Короче говоря, Нура моя жена, идеальная женщина, возможно даже, идеальный человек, во всем меня превосходила. Эта неоспоримая истина переполняла меня.
В иудейском сборнике искушаемая Змеем Ева совершает грех, за которым следует ее изгнание из Рая. У нас произошло по-другому. Не грех и не ошибка. Другие причины положили конец нашему счастью. Но я опережаю события а должен прежде уточнить свое повествование.
* * *
Тебя это не пугает? спросила однажды утром Нура.
Вооружившись принесенным ею из долины куском ткани из конского волоса, я в нескольких шагах от водопада растирал Нуру и забавлялся, глядя, как ее кожа то розовеет, то становится похожей на мрамор.
Чего бы мне бояться? возразил я, принимаясь за ее лопатки.

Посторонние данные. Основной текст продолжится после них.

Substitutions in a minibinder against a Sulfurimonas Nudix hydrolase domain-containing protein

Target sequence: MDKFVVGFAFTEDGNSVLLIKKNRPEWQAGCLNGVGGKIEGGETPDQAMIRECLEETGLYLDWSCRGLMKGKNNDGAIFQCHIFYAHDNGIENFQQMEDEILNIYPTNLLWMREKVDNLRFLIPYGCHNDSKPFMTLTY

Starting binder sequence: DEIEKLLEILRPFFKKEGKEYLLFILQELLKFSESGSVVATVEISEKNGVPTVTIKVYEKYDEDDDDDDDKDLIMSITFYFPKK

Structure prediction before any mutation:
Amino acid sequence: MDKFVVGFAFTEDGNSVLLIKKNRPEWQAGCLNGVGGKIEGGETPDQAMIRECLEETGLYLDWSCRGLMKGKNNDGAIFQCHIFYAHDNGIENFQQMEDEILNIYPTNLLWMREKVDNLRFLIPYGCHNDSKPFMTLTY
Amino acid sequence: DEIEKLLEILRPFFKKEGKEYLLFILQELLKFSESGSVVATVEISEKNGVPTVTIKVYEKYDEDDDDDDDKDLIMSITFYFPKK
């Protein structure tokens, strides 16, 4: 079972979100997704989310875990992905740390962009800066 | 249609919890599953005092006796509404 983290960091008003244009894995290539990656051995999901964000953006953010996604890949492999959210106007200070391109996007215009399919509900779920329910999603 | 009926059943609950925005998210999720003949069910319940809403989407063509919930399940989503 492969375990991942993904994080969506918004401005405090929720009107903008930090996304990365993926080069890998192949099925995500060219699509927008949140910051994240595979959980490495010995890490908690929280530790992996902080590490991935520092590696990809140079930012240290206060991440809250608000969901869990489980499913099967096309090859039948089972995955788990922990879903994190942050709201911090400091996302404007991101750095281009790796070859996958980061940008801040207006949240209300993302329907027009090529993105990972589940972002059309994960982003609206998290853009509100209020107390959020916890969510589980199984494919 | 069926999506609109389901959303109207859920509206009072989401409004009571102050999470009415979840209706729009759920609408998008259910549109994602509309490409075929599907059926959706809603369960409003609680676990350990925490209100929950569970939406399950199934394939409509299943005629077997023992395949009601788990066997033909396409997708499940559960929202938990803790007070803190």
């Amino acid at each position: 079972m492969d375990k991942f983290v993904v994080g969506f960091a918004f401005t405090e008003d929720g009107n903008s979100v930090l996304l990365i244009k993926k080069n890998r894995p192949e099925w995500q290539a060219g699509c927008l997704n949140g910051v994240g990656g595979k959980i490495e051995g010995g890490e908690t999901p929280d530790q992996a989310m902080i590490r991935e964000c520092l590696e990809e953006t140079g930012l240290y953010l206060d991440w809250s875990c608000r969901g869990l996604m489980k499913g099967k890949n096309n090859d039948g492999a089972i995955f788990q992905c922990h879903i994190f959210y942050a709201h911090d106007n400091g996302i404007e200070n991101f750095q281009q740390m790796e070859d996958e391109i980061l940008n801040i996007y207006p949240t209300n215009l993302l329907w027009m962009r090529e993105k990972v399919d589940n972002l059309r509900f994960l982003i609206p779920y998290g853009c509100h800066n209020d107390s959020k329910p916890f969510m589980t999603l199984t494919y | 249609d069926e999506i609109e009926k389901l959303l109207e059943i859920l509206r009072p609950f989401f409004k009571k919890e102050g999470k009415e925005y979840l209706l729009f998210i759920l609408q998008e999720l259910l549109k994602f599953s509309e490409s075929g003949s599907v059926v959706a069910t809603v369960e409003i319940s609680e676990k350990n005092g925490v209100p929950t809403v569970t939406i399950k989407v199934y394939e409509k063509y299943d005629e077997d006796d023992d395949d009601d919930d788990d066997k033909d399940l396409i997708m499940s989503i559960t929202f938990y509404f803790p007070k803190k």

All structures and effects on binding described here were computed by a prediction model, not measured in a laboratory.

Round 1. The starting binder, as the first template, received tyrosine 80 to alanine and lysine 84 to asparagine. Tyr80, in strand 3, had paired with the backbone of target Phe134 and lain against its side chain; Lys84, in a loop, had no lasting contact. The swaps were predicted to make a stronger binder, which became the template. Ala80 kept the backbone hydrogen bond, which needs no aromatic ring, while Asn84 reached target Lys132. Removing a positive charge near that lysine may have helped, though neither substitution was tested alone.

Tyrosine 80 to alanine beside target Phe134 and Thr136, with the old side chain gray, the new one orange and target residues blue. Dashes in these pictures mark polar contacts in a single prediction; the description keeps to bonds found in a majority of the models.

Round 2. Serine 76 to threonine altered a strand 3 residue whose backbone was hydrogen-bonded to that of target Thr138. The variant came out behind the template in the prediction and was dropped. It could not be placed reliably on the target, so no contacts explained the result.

Она, поеживаясь, повернулась ко мне:
Хватит! Так ты обдерешь меня до костей.
Немного благовоний?
Она кивнула. Я зачерпнул пригоршню корней мыльнянки[6] и вспенил ее, размяв во влажных ладонях, после чего покрыл пеной с ароматом малины спину и бедра Нуры. От этих прикосновений мой член напрягся.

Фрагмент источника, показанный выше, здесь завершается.